- Active: November 19, 1863 - January 9, 1866
- Country: United States
- Allegiance: Union
- Branch: Infantry United States Colored Troops
- Size: Regiment
- Engagements: American Civil War

Commanders
- Notable commanders: John Eaton

= 63rd United States Colored Infantry Regiment =

The 63rd Regiment United States Colored Troops, was a regiment of African-American troops recruited from Mississippi that served in the Union Army during the American Civil War. The regiment was originally organized as the 9th Louisiana Infantry (African Descent) in late 1863, renamed as the 63rd US Colored Infantry in March, 1864, and served as a garrison force along the Mississippi River until January, 1866.

==Organization==
The regiment was initially organized in November-December 1863 as the 9th Louisiana Infantry (African Descent), replacing another unit of the same name that had been converted into an artillery regiment. Troops were recruited at Vicksburg, Mississippi, Goodrich's Landing, Louisiana, and Island Number Ten, Tennessee. The regiment's designation was changed to the 63rd Infantry, US Colored Troops on March 11, 1864.

==Service==
Units of Black soldiers were assigned to garrison duties to hold strategic locations along the Mississippi River and free up veteran Union regiments for service elsewhere. General Henry Halleck wrote to Ulysses S. Grant in July 1863 expressing his opinion that the regiments of freshly-recruited Black troops would be suitable for this assignment: “The Mississippi should be the base of future operations east and west. When Port Hudson falls, the fortifications of that place, as well as of Vicksburg, should be so arranged as to be held by the smallest possible garrisons, thus leaving the mass of troops for operations in the field.
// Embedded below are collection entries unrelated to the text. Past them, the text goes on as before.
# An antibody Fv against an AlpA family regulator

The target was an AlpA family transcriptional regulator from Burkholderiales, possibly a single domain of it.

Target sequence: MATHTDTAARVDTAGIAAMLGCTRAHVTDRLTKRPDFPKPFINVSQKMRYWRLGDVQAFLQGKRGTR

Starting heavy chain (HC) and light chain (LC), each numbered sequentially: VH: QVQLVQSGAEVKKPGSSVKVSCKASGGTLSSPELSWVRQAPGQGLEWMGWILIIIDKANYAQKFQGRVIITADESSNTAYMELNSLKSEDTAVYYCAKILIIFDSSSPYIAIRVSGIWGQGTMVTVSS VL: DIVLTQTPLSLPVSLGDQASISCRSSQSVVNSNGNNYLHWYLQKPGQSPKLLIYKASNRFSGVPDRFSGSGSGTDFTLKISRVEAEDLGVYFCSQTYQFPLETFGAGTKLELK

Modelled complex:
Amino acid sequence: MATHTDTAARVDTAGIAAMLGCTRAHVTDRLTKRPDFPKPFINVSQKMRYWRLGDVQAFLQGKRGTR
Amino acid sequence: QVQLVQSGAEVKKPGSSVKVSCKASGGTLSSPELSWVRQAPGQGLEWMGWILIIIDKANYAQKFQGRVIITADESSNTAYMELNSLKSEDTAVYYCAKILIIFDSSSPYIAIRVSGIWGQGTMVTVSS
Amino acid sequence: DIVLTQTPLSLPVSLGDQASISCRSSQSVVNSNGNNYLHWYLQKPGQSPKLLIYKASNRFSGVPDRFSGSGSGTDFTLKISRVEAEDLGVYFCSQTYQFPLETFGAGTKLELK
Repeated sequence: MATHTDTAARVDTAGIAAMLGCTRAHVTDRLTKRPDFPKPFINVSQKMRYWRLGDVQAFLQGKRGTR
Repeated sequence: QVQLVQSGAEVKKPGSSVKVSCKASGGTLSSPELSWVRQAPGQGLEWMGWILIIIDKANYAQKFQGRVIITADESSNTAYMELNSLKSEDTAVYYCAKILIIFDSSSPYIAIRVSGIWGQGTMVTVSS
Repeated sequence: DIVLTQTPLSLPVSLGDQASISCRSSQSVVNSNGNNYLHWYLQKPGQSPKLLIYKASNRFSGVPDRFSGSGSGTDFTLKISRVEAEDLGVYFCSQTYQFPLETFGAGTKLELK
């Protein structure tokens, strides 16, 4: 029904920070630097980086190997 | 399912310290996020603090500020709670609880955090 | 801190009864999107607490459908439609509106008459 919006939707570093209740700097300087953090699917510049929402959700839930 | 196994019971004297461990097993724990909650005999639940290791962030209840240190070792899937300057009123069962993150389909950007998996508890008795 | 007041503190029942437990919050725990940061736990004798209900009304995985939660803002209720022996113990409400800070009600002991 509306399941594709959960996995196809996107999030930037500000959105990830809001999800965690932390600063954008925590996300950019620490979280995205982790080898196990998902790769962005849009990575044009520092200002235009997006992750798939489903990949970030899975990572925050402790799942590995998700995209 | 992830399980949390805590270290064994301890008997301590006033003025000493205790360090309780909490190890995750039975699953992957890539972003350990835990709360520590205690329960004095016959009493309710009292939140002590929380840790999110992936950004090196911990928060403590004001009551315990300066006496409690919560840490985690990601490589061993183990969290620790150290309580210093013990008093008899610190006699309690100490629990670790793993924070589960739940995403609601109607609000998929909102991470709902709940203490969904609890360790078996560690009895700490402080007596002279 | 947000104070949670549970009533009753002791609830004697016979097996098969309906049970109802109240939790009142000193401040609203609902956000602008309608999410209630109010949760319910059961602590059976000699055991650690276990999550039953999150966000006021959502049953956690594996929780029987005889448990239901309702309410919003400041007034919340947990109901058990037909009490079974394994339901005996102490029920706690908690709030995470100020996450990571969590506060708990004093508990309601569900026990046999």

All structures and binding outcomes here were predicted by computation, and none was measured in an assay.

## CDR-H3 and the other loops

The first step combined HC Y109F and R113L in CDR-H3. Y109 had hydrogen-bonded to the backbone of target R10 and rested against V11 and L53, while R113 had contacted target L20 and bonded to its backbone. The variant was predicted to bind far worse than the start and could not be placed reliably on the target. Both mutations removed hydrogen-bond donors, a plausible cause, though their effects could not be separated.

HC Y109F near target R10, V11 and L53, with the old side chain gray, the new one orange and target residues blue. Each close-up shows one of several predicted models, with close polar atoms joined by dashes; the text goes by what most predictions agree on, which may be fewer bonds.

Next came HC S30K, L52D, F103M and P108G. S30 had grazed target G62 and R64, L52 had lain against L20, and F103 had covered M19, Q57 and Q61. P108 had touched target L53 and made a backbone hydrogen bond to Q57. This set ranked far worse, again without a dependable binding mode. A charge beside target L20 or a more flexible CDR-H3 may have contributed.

I suggest that colored troops be used as far as possible in the garrisons." The companies of the 63rd Colored Infantry were assigned to guard various posts including Natchez, Mississippi, Vicksburg, Mississippi, Helena, Arkansas, Vidalia, Louisiana, and Memphis, Tennessee.

Recruiting standards for Black regiments raised along the Mississippi river were low, with many men impressed from the freed slave population and forced into the army. An inspection report from July 1864 detailed that the 63rd & 64th regiments contained "many useless soldiers, old, crippled, sick, and unserviceable poor condition". The inspecting officer reported that the stated intention of the commanding officers had been to form an "invalid corps" of Black soldiers not fit for regular service, similar to the Veteran Reserve Corps for white soldiers, but this effort had been marred by officers who used the 63rd & 64th regiments as a dumping ground for poor-quality soldiers from their regiments: "The officers report that they have new many men who are unfit for service. If the above idea is carried out no real service need by expected from the organization...The detachments are in bad condition and indifferently officered." Unlike the white Veteran Reserve Corps, some of the men of the 63rd and 64th Colored regiments were in such poor condition that they had been rejected by medical examiners, but were enrolled in the regiment anyway.

Despite this negative report, the 63rd did see combat on several occasions in 1864, fighting in small skirmishes with Confederate raiders at Waterproof, Louisiana, Ashwood's Landing, Louisiana, Camp Marengo, and Bullitt's Bayou, Louisiana. The regiment suffered 2 men wounded at Waterproof, 1 killed at Ashwood's Landing, and 1 killed at Camp Marengo.

John Eaton, the commander of the 63rd regiment, defended the service of his men, stating that rather than fighting famous battles, they performed the "humbler duty" of protecting freed slaves in Mississippi: "safeguarding the plantations from assaults which were often vindicative and particularly cruel, the task of protected the women and children, the aged and infirm, these were services which devolved upon men debarred by physical incapacity by their brothers."

The regiment was mustered out of service on January 9, 1866.

==Commanding officers==
Commanding officers of the 63rd US Colored Infantry:
- Colonel John Eaton, promoted to brevet brigadier general, March 1865.
- Lieutenant Colonel Samuel Russell Thomas, promoted to colonel of the 64th Colored Infantry, January 1864.
- Lieutenant Colonel Albion L. Mitchell, resigned June 1865.